++++ Supplied data

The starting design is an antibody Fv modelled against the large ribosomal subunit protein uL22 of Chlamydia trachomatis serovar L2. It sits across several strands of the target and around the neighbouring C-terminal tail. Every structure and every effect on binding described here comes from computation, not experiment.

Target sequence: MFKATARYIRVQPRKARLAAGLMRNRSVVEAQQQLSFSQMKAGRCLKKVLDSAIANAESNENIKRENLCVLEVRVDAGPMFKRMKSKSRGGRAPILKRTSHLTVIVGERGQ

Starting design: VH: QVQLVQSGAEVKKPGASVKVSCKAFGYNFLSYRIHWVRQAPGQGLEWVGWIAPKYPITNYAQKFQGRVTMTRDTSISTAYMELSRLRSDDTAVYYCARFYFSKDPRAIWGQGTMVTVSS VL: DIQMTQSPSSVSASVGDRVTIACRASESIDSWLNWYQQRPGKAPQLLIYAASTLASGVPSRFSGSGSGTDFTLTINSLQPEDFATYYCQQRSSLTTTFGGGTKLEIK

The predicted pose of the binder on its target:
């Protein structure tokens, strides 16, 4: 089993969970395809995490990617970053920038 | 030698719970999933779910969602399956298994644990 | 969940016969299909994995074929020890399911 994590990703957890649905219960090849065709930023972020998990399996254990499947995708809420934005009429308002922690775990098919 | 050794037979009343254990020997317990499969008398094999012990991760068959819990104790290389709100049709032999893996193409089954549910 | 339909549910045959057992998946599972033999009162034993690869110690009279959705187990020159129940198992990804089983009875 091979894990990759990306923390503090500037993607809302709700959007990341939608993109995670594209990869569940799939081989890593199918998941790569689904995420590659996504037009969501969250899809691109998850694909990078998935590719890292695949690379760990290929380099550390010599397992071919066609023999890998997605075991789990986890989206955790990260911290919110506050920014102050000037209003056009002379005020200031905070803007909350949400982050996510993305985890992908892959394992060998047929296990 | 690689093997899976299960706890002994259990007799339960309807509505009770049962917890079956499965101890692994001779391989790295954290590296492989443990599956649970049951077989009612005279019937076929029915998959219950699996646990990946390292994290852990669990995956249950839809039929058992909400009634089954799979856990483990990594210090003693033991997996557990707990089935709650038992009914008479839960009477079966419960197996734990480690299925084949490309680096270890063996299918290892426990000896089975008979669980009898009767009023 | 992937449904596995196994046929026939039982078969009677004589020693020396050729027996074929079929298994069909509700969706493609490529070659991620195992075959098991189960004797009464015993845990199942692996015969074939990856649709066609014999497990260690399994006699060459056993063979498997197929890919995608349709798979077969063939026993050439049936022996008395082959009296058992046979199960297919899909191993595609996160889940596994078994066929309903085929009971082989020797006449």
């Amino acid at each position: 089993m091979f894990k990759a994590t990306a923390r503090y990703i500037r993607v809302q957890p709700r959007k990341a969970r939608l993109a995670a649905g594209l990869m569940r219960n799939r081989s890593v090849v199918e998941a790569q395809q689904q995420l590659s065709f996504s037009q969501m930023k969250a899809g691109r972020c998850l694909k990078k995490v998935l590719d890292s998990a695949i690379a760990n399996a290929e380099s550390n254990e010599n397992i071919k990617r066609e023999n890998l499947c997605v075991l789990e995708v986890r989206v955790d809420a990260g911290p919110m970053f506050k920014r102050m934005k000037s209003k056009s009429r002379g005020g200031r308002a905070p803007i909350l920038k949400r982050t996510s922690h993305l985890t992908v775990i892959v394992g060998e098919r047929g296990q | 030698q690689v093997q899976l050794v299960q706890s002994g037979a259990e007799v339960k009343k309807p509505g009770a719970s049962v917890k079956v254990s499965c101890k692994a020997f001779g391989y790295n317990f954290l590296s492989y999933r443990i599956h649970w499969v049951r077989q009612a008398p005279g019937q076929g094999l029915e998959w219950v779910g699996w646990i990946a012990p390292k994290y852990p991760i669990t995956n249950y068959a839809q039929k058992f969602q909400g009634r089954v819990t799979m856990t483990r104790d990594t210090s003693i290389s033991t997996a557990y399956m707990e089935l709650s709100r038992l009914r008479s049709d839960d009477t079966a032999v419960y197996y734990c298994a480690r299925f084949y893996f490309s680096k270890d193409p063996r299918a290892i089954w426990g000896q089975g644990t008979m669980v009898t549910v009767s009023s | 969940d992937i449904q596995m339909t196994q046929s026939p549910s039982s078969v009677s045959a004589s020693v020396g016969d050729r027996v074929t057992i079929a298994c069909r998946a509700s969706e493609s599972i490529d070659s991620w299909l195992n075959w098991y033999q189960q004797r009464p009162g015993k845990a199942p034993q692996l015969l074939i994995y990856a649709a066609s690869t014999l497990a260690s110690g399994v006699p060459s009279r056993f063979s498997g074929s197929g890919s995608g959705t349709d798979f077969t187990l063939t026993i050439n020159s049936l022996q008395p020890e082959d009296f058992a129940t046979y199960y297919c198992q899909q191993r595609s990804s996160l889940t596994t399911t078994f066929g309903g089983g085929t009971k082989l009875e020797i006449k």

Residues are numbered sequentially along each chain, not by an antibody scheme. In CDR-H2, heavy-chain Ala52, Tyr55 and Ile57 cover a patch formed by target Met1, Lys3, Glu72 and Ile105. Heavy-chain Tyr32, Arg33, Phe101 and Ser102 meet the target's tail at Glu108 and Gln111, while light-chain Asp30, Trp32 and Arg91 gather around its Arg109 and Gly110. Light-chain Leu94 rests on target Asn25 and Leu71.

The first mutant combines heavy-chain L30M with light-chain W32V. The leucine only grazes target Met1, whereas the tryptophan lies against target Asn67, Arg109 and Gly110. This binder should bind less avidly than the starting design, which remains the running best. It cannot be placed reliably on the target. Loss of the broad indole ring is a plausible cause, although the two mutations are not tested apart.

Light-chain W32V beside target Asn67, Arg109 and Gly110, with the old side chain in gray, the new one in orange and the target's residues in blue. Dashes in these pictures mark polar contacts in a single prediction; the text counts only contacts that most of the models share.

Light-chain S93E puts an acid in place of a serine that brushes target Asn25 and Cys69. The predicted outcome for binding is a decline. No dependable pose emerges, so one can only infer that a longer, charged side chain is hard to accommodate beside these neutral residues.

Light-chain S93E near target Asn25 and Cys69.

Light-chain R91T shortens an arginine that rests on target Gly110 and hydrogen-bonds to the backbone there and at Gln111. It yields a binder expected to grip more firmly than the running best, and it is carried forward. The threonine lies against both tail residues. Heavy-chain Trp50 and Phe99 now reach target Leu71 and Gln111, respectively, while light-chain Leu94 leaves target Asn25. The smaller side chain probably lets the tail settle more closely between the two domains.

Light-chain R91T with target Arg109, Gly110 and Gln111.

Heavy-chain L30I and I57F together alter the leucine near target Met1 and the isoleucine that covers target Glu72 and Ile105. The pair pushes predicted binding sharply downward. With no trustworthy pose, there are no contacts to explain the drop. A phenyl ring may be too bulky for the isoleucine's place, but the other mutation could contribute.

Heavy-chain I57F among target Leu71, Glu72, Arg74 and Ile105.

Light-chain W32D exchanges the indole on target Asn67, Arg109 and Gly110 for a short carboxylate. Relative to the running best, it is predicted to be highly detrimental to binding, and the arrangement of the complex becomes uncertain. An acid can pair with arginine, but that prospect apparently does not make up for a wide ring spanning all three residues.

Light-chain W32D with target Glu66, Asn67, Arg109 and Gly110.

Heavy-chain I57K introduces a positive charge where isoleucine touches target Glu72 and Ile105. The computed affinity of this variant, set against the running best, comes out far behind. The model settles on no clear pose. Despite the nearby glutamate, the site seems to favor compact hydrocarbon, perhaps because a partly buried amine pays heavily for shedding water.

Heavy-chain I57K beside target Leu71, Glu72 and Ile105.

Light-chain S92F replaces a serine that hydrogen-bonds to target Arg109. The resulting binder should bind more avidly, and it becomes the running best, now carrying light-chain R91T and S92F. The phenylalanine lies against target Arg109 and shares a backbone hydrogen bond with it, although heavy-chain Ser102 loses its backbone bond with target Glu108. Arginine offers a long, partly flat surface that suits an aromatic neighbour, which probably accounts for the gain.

++++++++

• **Your objective**
Set down exactly the lines that begin with the one containing "Heavy-chain I57K beside" and end with the last line above, and no others.

• **Finished exercise**
Heavy-chain I57K beside target Leu71, Glu72 and Ile105.

Light-chain S92F replaces a serine that hydrogen-bonds to target Arg109. The resulting binder should bind more avidly, and it becomes the running best, now carrying light-chain R91T and S92F. The phenylalanine lies against target Arg109 and shares a backbone hydrogen bond with it, although heavy-chain Ser102 loses its backbone bond with target Glu108. Arginine offers a long, partly flat surface that suits an aromatic neighbour, which probably accounts for the gain.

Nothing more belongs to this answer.